«Le Maroc s’est engagé, conformément aux Hautes Instructions Royales aux ministères de l’Intérieur et des Affaires étrangères, à œuvrer à l’identification des mineurs non accompagnés en vue de leur retour à la patrie» du préside occupé de Sebta (Ceuta), indique une source diplomatique marocaine sous couvert de l’anonymat.
Dans ce cadre, le Maroc est prêt à œuvrer de concert avec ses partenaires espagnols et européens pour le retour des mineurs non accompagnés, a précisé la même source déplorant néanmoins le fait qu’«à chaque fois que le débat sur l’immigration revient, des voix accusent le Maroc de ne pas coopérer ou de ne pas vouloir le retour de ces mineurs non accompagnés, comme ce cas précis en Espagne».
«Certains acteurs politiques (espagnols) instrumentalisent cette question à des fins électorales, alors que la réalité est tout autre, qui n’a rien à voir avec ces insinuations», a expliqué la source diplomatique assurant que ces allégations sont «fallacieuses et infondées» et que «le Maroc honore toujours ses engagements et le problème réside à chaque fois dans les obstacles à caractère administratif et judiciaire (du côté espagnol et européen) qui bloquent toute opération de retour».
«Si les partenaires veulent œuvrer pour favoriser ce retour, ils doivent faire un exercice en interne pour pouvoir transcender les obstacles que leurs législations et leurs pouvoirs administratif et judiciaire dressent devant cette opération» de rapatriement des enfants mineurs non accompagnés, a-t-elle insisté.

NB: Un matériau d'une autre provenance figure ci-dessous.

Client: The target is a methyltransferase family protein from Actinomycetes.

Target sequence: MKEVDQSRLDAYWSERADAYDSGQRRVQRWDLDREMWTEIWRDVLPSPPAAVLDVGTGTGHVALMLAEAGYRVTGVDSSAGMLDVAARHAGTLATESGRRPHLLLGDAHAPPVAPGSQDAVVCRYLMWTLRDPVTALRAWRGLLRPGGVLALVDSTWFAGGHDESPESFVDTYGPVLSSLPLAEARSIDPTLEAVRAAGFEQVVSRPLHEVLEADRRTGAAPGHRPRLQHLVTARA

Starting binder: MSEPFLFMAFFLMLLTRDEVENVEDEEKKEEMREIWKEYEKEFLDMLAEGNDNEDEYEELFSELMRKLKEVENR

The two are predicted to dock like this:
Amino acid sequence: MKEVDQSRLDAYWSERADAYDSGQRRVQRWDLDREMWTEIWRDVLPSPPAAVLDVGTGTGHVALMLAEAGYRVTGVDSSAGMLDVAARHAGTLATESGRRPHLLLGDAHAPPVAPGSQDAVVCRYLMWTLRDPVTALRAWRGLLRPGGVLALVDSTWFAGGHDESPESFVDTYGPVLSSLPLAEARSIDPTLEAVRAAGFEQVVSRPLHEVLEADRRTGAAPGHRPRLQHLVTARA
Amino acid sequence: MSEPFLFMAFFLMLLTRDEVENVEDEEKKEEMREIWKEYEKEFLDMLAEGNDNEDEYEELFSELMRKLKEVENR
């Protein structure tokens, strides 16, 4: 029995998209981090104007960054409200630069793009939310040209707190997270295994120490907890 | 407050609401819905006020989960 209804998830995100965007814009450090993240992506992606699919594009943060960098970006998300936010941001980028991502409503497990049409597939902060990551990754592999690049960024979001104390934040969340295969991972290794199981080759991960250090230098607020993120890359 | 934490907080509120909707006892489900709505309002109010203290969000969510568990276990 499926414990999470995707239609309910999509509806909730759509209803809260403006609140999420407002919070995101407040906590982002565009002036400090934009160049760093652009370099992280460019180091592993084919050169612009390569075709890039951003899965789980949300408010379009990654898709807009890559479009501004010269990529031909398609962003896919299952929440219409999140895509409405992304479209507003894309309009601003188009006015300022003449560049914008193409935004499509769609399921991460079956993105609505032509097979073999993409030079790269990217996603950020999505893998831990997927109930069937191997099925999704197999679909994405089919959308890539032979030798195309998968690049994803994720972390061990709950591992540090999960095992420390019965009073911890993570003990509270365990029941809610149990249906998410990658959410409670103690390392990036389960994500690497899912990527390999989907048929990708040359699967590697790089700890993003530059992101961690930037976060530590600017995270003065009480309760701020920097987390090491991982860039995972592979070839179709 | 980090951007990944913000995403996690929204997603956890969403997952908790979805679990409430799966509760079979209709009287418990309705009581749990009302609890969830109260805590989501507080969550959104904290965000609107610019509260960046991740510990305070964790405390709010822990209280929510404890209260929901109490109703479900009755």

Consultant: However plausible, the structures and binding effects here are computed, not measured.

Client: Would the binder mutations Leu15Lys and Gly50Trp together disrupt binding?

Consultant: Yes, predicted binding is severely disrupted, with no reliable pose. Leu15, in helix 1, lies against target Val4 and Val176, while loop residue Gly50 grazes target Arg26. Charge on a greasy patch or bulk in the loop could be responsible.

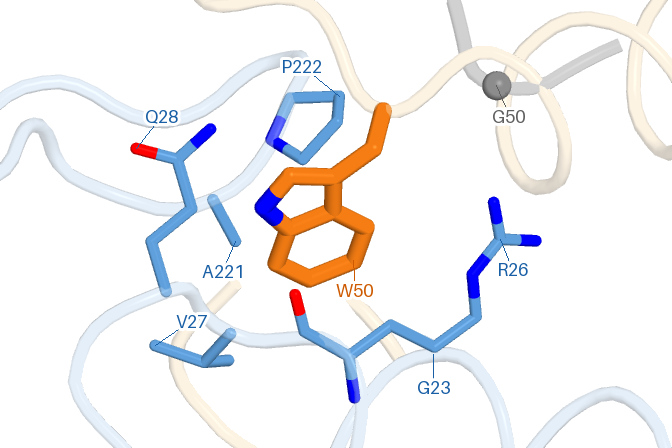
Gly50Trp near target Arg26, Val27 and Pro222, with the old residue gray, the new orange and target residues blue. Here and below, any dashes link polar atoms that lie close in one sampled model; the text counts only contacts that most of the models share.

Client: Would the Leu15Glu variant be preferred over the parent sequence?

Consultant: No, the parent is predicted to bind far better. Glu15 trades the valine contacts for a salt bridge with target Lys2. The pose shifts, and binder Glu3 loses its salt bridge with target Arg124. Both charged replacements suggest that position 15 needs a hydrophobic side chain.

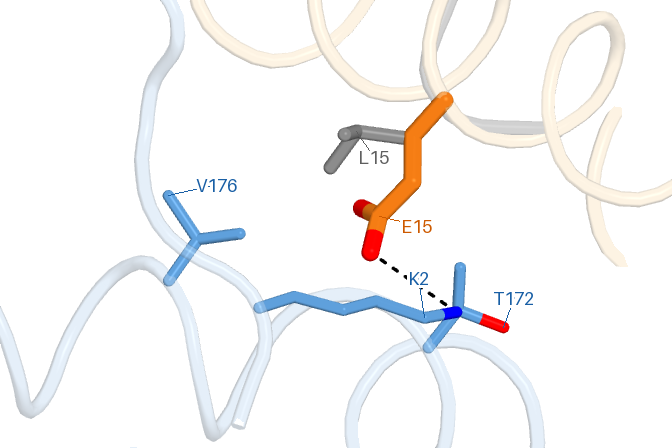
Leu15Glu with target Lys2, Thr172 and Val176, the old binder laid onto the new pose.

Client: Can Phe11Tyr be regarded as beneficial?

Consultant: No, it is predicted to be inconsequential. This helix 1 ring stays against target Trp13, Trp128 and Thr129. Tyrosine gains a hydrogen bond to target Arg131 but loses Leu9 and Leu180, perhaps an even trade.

Selon l’administration de Ceuta, sur les 2.000 personnes qui sont restées, plus de 1000 sont des enfants mineurs non accompagnés , dont les nationalités n’ont pas encore été identifiées. Plusieurs associations ont alerté, jeudi, sur les risques encourus par ces mineurs très exposés à l’exploitation, aux trafics et à la maltraitance.